Certain reclassifications have been made in the consolidated financial
statements for periods presented in 1993 to conform to the presentation
used for the 1994 financial statements. The information furnished
includes all adjustments and accruals consisting of normal recurring
accrual adjustments which are, in the opinion of management, necessary
for a fair presentation of results for the interim period.

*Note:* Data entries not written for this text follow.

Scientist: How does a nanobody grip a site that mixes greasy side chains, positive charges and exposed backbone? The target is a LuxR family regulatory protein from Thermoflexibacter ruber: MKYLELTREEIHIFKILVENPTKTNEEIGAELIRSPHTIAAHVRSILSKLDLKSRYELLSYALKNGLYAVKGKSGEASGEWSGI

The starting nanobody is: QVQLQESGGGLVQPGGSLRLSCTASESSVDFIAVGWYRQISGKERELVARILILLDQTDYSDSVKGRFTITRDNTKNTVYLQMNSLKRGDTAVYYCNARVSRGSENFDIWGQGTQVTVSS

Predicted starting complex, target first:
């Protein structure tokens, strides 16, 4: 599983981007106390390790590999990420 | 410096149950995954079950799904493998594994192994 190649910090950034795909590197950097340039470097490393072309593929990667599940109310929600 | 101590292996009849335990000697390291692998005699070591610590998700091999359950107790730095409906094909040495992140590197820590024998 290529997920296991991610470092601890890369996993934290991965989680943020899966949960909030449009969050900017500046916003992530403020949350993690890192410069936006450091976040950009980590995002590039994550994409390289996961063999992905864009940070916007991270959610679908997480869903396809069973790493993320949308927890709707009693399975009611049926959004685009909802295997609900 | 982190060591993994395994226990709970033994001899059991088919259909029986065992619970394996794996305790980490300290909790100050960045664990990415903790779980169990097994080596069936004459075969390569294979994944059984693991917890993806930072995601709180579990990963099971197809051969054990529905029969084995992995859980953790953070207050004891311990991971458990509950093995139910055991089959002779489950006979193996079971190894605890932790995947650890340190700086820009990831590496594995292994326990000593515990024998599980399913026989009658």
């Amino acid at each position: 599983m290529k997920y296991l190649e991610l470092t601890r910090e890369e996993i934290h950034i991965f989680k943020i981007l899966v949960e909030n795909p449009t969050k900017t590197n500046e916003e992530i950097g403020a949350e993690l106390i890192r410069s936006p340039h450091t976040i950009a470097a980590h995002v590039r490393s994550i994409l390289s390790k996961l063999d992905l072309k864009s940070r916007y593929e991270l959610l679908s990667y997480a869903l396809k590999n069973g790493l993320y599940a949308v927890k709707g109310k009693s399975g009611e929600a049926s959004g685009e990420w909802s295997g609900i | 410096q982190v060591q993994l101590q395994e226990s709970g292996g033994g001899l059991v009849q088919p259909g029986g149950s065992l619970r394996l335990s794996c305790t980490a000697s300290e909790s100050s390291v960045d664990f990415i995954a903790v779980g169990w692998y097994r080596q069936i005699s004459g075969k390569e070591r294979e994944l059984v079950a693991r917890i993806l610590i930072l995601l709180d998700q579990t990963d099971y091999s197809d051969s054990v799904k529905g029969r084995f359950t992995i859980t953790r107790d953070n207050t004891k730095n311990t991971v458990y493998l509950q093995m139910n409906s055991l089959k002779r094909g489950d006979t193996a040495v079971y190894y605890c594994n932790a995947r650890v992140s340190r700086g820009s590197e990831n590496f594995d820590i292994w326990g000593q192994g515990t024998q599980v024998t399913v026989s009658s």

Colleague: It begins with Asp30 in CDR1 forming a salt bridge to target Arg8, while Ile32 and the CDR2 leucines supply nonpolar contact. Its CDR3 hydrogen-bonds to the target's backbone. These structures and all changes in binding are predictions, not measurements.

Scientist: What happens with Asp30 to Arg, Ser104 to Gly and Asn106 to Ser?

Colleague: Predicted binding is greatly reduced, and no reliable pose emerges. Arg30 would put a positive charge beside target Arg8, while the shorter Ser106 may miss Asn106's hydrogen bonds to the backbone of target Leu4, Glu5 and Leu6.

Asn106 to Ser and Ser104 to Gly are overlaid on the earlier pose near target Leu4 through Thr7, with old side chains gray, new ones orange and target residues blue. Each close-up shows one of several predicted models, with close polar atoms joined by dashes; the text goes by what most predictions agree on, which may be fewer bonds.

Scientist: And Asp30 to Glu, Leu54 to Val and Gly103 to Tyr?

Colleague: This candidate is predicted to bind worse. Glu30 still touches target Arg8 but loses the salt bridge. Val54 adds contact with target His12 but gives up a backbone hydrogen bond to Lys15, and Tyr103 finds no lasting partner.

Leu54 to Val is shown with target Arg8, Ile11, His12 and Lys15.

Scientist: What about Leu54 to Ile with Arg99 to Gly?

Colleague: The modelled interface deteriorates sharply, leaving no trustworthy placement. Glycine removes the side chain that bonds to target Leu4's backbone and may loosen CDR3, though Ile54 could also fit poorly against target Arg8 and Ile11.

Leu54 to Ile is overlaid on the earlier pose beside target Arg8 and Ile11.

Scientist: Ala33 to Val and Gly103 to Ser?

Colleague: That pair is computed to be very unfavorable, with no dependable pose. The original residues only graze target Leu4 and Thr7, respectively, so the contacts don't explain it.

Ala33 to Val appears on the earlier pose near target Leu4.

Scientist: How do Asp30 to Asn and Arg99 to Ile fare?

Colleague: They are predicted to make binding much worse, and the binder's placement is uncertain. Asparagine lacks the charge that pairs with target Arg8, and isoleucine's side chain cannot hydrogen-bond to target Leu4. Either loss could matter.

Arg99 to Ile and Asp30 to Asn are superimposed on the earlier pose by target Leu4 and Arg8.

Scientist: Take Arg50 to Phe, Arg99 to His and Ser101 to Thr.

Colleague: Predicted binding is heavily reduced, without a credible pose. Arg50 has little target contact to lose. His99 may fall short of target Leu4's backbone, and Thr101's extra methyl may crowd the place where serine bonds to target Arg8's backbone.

2. The results of operations for the three and nine month periods ended
September 30, 1994 are not necessarily indicative of the results to be
expected for the full year.
3. For the three and nine month periods ended September 30, 1993 and 1994,
net loss per common share is based upon the weighted average shares of
common stock outstanding of 8,727,000, 8,492,000, 25,691,000 and
25,691,000, respectively. The weighted average shares of common stock
are computed after giving effect to the approximate one-for-15 reverse
split of the Company's common stock that occurred on December 14, 1993.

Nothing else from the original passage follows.